Vestir un 30 aniversario

marzo 8, 2016 30 Edición ·
Figurines de Pepe Reyes para el número musical 'Hoy es el día de los enamorados'

Figurines de Pepe Reyes para el número musical ‘Hoy es el día de los enamorados’

Por Pepe Reyes, estilista

Cuando me llamó Tatiana Hernández, compañera, amiga y encargada del estilismo de la edición anterior, comentándome que me llamarían de la Academia de Cine para ofrecerme el estilismo de la reciente gala de los premios Goya, nunca imaginé la carrera a contrarreloj en que se convertirían estos dos últimos meses de mi vida.

Lo que al principio parecía de lo más llevadero, con la promo de Dani Rovira para TVE, se convirtió en un verdadero tour de force, una vez se supo la lista de nominados y probable lista de entregadores. Aquí empezó la verdadera fiesta para mí y para mi equipo. Eran varios retos los que teníamos que superar. El primero: montar el showroom en la Academia con más de 80 marcas y firmas distintas, tanto de diseñadores clásicos como de nuevos creadores, muchos de los cuales cedieron sus colecciones y tantos otros se ofrecieron a hacer diseños exclusivos para nuestros actores. Nuestra segunda tarea era también ir teniendo a punto todas las necesidades que por guión habría que diseñar para esa emisión en directo del 6 de febrero.

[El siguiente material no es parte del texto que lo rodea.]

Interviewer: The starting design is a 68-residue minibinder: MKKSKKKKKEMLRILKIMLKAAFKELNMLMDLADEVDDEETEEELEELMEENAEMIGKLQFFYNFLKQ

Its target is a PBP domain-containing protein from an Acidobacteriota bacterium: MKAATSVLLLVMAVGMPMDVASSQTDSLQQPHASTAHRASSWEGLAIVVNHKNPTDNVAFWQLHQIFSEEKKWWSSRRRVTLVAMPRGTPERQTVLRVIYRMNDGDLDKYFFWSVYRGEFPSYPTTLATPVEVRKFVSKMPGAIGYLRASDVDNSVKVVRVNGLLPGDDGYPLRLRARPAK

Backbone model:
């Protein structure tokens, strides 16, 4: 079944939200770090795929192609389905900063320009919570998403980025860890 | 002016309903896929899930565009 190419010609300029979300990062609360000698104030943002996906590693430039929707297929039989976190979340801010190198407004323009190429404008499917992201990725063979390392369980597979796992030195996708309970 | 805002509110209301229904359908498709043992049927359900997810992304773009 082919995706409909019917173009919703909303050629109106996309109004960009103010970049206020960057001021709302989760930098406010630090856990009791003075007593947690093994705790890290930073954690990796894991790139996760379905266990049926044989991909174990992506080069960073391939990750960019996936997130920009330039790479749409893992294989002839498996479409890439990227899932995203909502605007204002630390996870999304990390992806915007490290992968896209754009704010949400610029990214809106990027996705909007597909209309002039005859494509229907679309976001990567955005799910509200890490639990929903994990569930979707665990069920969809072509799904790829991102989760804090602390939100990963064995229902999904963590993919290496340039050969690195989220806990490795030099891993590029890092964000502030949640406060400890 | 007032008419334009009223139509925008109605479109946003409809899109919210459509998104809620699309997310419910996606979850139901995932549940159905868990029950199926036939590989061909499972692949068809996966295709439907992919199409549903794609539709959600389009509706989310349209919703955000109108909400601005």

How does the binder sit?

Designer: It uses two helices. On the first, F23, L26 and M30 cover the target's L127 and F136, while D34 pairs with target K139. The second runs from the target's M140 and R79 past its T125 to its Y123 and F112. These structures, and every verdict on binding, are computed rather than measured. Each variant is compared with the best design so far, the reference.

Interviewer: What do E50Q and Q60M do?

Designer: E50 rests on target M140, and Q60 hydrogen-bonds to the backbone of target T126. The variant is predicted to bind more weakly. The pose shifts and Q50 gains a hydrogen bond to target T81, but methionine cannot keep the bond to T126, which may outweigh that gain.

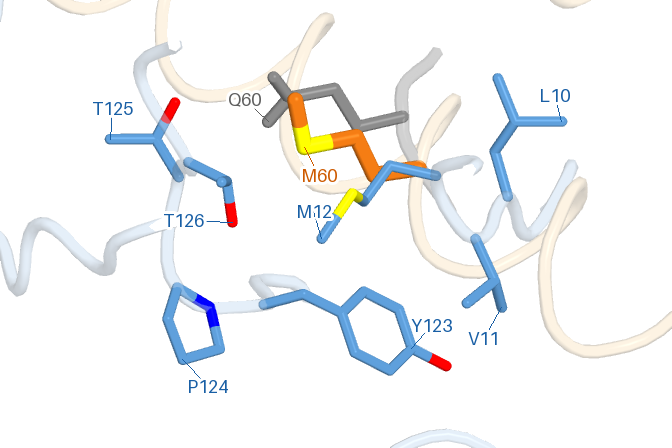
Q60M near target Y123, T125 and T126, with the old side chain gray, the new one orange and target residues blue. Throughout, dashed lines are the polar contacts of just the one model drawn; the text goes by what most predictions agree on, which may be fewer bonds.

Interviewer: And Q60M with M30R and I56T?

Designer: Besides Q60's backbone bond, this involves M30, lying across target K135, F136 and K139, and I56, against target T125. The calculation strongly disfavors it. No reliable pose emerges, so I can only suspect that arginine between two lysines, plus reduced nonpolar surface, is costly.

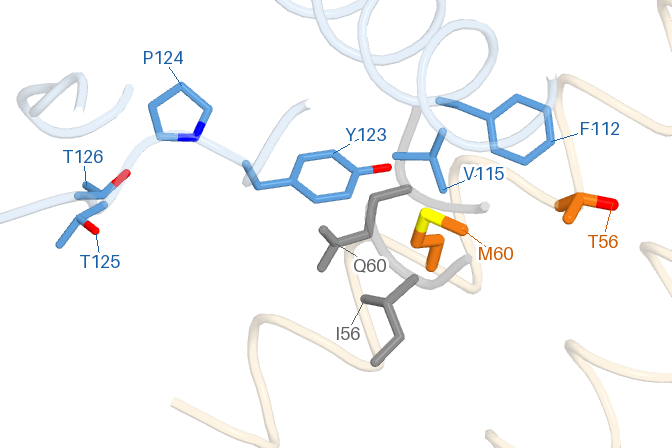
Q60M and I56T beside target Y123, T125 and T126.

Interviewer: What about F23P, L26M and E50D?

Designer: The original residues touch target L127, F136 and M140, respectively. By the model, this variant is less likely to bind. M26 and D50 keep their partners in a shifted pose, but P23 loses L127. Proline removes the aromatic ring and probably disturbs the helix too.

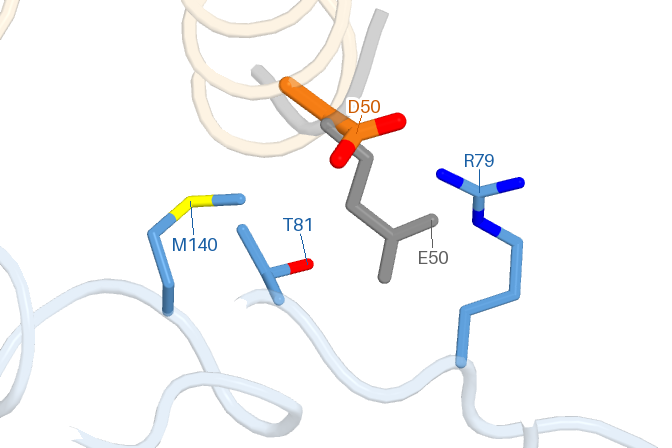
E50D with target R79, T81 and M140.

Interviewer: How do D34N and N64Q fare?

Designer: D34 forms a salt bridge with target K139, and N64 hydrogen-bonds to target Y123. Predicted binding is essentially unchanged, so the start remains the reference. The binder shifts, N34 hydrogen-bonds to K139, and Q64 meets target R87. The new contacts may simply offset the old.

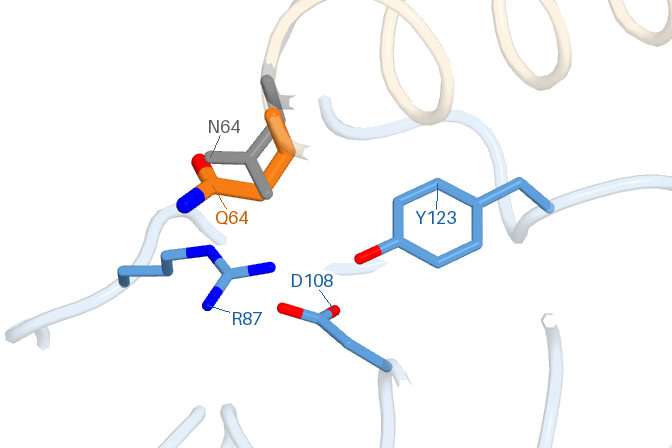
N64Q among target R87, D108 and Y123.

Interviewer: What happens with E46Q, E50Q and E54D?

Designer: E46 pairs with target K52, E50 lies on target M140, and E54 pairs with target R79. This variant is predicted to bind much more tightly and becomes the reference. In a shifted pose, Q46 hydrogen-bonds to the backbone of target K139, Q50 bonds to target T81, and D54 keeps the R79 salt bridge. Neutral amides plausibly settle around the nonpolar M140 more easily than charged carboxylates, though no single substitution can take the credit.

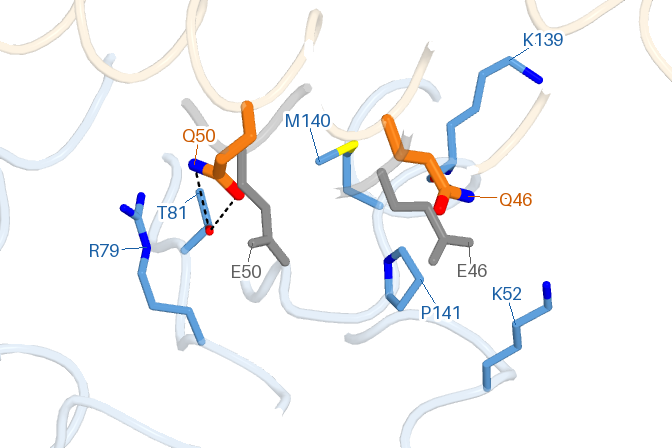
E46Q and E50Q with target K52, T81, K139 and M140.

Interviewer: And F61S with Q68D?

Con Juan Luis Iborra, director de la gala, es siempre una maravilla trabajar, y después de las pautas que marcó por la música y el decorado, me dio plena libertad para crear el vestuario del arranque de la que iba a ser la trigésima fiesta del cine español. A partir de ahí no hubo tiempo para dudas. El color del 30 aniversario, el rojo, sería el tono predominante que acompañaría a todas nuestras actrices mientras cantaban ‘El día de los enamorados’. Vestidos, que una vez conseguido el color del logotipo, se diseñaron y confeccionaron en el taller de Rita Glyndawood, gran maestra de la aguja en todo lo que concierne a la moda de los años cincuenta. Fue complicado hacer un diseño exclusivo y personalizado para cada una de nuestras siete chicas, ya que contábamos con la posibilidad de que los nombres de las intérpretes cambiaran a lo largo de esa corta preparación por motivos de agenda. Readaptar a otras medidas vestidos ya hechos, y pintados exquisitamente a mano por Juan Pablo Heredia, fue el mayor de los retos. El tiempo a veces jugó en nuestra contra, pues el motivo de flor que adornaría el último de los vestidos confeccionados se pintaba la noche antes del evento.

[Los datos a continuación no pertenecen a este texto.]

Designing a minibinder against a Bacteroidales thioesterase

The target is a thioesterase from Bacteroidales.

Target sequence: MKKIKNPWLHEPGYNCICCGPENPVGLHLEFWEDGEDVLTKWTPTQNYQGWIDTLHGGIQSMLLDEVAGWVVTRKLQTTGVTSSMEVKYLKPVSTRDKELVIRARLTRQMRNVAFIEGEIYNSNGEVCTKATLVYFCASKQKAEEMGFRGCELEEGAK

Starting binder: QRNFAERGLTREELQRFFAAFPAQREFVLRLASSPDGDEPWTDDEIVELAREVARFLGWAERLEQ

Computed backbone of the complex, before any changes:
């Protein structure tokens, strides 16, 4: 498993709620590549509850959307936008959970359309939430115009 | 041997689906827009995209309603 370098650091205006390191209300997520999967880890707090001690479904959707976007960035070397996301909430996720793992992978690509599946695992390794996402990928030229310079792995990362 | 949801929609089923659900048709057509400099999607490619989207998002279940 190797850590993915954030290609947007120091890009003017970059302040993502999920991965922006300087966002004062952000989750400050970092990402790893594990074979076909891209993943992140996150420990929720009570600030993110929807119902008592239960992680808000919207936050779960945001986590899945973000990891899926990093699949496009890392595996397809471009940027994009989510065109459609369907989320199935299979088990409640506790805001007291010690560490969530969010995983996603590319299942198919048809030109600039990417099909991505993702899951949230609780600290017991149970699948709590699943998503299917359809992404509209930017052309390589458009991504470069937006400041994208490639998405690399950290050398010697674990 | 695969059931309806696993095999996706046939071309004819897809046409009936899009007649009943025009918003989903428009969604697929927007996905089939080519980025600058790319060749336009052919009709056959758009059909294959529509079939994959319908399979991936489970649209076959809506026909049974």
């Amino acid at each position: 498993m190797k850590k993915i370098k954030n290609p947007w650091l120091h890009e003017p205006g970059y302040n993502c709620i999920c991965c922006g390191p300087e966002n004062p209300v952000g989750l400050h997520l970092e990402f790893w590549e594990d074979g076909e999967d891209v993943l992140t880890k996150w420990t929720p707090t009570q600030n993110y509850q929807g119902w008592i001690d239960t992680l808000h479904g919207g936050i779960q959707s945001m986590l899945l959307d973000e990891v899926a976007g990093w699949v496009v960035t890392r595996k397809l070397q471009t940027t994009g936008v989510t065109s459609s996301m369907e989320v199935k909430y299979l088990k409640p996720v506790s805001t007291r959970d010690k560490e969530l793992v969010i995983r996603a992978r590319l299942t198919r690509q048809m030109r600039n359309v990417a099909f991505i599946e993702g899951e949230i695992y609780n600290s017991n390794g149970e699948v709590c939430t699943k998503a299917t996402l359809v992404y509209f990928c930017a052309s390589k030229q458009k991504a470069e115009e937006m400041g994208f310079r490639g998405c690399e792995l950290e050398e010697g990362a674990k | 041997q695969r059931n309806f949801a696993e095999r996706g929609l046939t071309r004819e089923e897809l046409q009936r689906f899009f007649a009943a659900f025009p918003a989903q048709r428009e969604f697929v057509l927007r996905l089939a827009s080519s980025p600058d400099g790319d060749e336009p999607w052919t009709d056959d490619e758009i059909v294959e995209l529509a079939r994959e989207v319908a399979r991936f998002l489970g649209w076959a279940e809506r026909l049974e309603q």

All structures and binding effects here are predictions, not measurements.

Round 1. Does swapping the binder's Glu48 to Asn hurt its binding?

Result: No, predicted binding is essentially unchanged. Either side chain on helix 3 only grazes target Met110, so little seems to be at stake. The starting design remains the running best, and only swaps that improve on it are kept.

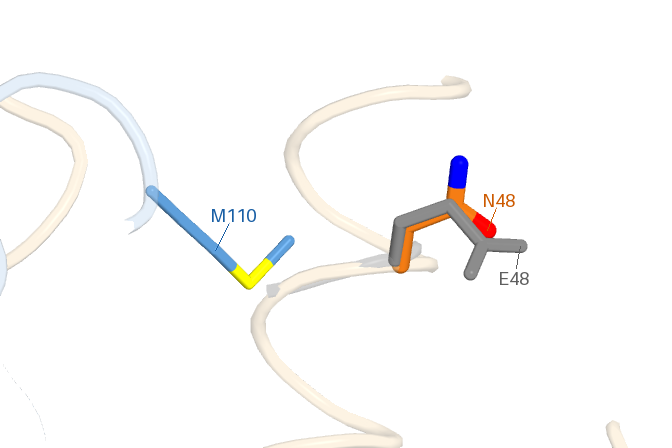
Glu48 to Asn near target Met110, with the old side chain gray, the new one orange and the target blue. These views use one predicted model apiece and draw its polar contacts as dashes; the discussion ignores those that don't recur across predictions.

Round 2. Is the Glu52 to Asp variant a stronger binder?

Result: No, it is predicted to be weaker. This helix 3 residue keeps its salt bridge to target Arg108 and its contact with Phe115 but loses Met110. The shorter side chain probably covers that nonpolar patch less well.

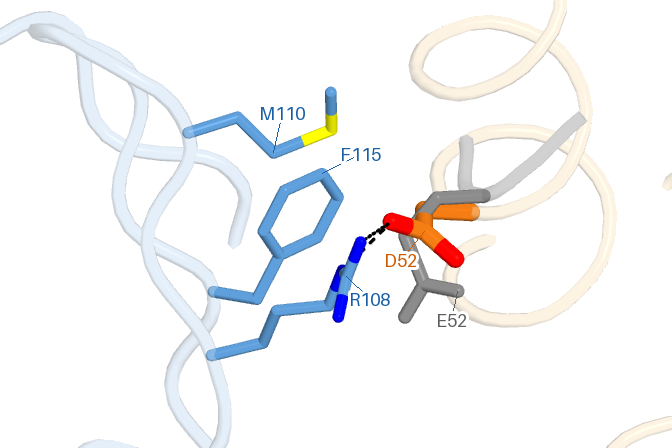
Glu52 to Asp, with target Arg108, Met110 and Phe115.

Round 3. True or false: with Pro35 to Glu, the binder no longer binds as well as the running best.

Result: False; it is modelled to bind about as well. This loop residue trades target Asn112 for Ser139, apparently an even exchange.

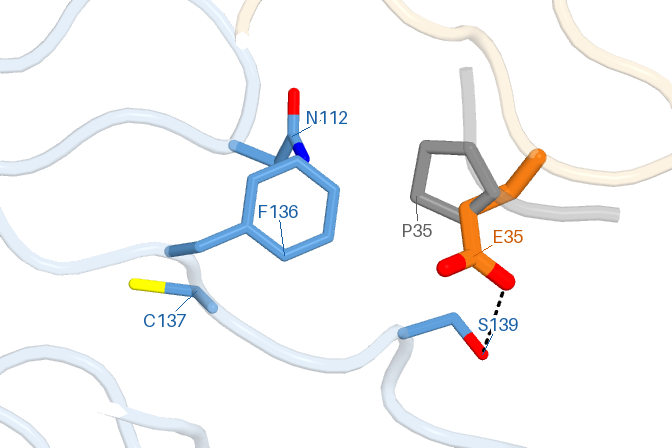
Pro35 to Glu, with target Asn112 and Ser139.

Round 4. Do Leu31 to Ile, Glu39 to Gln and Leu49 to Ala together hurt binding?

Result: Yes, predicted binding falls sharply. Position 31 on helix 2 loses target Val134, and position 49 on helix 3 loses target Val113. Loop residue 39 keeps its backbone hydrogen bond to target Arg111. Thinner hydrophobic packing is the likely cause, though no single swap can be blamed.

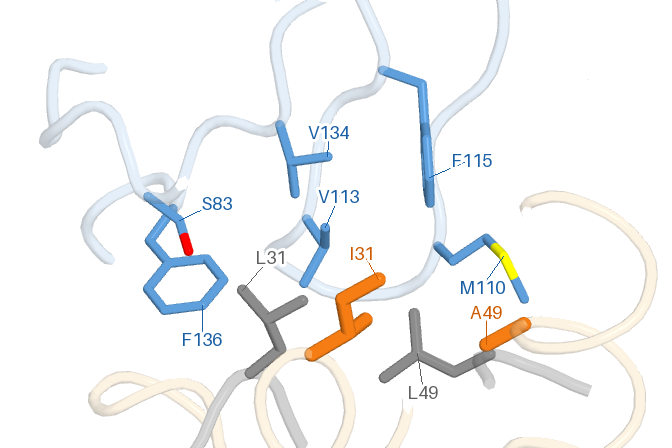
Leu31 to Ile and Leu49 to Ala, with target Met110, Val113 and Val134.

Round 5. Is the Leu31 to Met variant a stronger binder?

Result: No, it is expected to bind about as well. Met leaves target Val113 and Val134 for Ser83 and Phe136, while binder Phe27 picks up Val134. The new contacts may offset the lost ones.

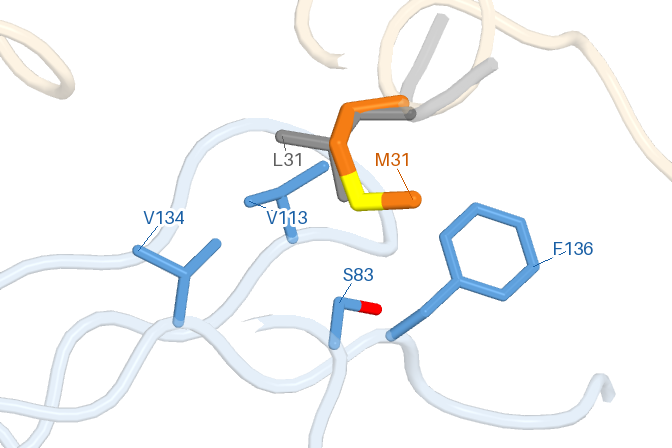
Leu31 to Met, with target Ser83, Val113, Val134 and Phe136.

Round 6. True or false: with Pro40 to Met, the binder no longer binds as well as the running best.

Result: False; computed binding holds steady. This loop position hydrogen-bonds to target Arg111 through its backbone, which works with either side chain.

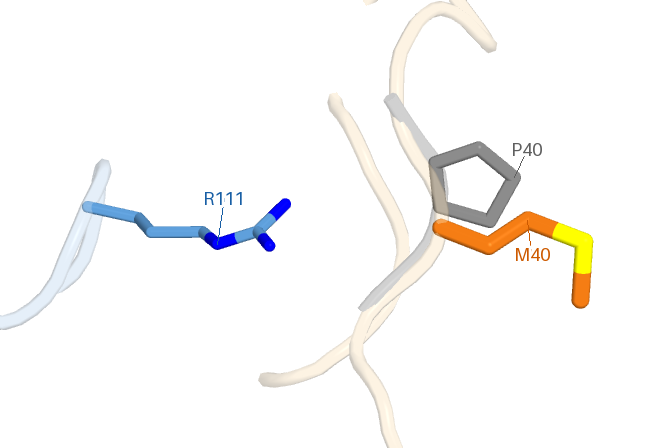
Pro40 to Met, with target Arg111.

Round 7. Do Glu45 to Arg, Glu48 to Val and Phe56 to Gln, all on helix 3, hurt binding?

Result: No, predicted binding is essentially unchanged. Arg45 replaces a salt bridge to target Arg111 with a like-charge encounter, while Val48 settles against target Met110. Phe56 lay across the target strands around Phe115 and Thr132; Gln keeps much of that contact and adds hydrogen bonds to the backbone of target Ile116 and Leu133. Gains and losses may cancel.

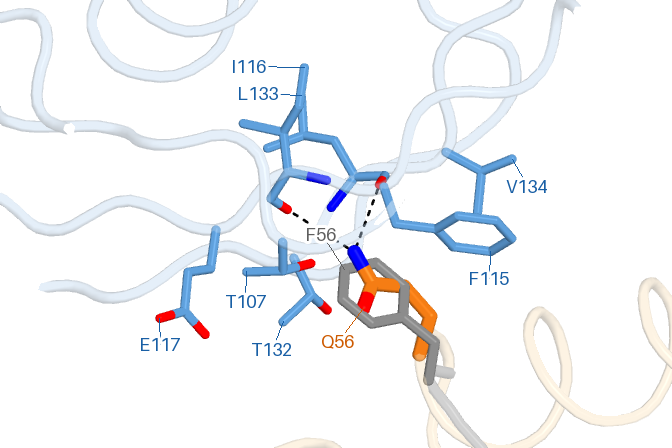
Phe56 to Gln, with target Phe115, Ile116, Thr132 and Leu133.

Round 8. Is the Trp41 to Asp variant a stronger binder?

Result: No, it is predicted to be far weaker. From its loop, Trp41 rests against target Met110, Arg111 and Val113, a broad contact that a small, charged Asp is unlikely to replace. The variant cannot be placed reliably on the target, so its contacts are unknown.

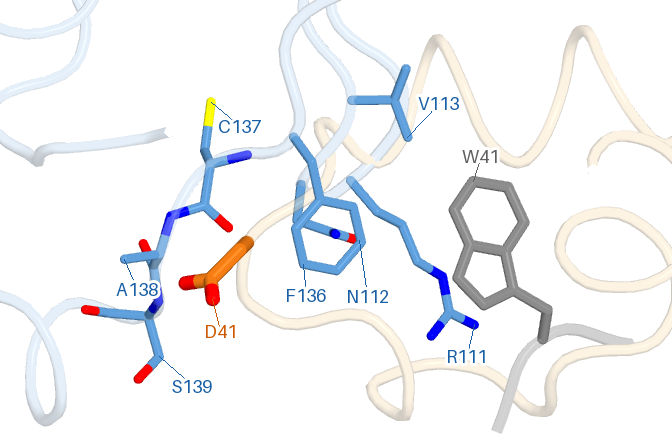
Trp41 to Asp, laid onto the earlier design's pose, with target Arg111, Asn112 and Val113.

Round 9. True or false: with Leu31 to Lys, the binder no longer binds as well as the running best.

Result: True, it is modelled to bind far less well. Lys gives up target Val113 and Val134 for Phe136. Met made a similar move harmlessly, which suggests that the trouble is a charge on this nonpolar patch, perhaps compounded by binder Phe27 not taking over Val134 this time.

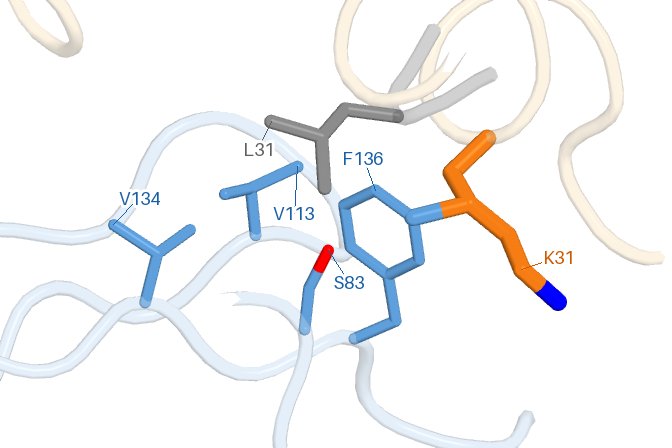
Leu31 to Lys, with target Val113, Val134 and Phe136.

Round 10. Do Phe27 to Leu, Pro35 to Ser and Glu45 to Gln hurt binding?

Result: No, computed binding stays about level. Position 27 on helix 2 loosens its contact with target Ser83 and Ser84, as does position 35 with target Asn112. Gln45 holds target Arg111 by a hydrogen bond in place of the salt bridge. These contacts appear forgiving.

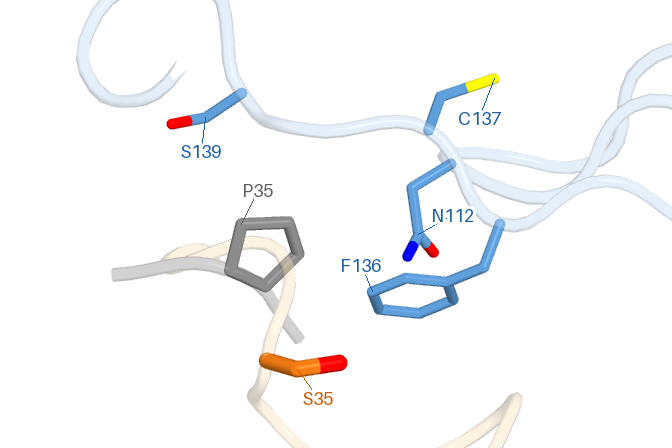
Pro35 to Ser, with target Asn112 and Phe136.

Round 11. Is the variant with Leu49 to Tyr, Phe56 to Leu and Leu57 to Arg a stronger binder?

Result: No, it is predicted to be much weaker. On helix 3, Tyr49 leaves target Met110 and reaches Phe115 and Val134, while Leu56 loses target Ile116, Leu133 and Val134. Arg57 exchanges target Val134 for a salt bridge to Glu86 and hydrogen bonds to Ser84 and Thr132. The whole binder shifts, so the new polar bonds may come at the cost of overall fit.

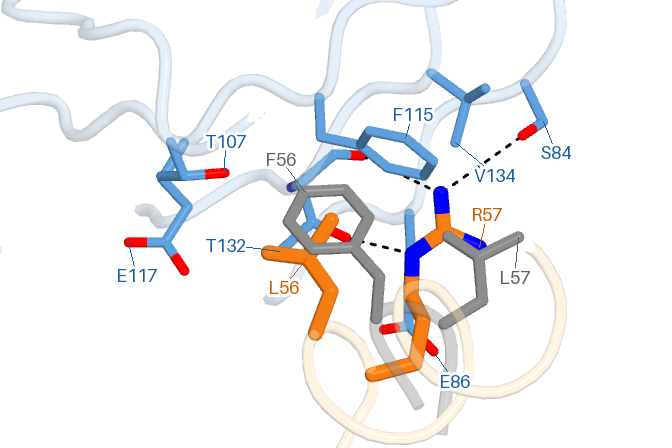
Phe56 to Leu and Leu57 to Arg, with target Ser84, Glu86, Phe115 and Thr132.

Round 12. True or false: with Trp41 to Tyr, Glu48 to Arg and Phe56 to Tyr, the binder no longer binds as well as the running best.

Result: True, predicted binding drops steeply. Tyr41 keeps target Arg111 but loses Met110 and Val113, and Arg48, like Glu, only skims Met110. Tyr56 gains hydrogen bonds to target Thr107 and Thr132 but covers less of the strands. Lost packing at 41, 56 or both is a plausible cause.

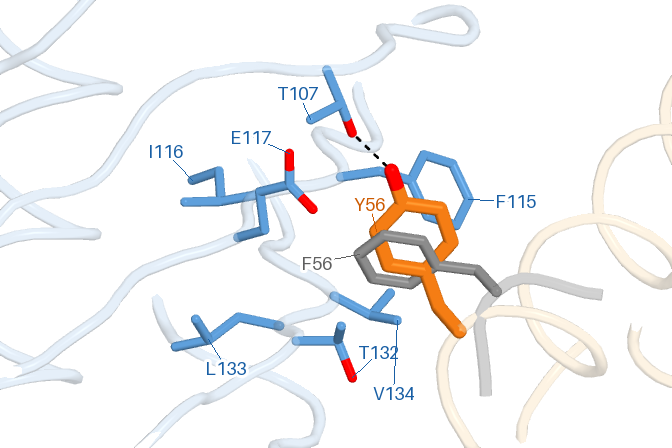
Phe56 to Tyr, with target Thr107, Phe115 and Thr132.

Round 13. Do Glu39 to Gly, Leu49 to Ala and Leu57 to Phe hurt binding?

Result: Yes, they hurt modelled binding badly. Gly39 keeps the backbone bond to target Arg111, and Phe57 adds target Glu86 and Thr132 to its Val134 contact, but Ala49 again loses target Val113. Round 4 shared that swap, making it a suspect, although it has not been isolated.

Para el cuerpo de baile me decidí por el binomio del blanco y negro, con unos lunares especiales para las faldas, que al no encontrarse en el mercado el tamaño que queríamos, encargamos estampar expresamente en Barcelona. En el caso de Bibiana Fernández y Manuel Bandera, que cantaron a dúo ‘Las cosas del querer’, tenía claro que necesitaba algo especial. Por ello, la elección fue una espectacular bata de cola bordada de Swarovski hasta el último volante por Vicky Martín Berrocal, para que Bibiana luciera como una diosa. Quise, asimismo, evitar el que podría haber resultado obvio traje corto para Manuel Bandera y aposté por vestirlo con un esmoquin blanco de galán de los cincuenta, de la firma Sagaz.

Fueron tantos los diseñadores que se ofrecieron para vestir a medida a nuestro paciente presentador, que hubo que hacer una selección. Verino, Scalpers y Protocolo fueron los elegidos. Algunos de estos modelos iban con trucos de magia incluidos y otros con forros rojos bordados. La colaboración con Jorge Blass y el coreógrafo John O´Brien para esa parte tan importante fue exhaustiva. Y por su parte, Dani Rovira siempre colaboró y facilitó cada uno de los contratiempos que fueron surgiendo. Durante todo el proceso, el showroom de la Academia se convirtió a en un hervidero por el que pasaron actrices, actores, directores, representantes, estilistas, presentadores, reporteros, programas de radio y televisión y hasta cámaras de documentales.

Una locura que no hubiera podido sobrellevar sin la ayuda de mis queridas Laura Cortés, como jefa de vestuario, Estrella Carrasco, como ayudante, e Ionela en su labor de sastra. Eso sí, una locura maravillosa que hemos vivido codo con codo con un equipo estupendo y una Academia de Cine que nos abrió sus puertas de par en par, para hacernos sentir como en casa desde el primer momento.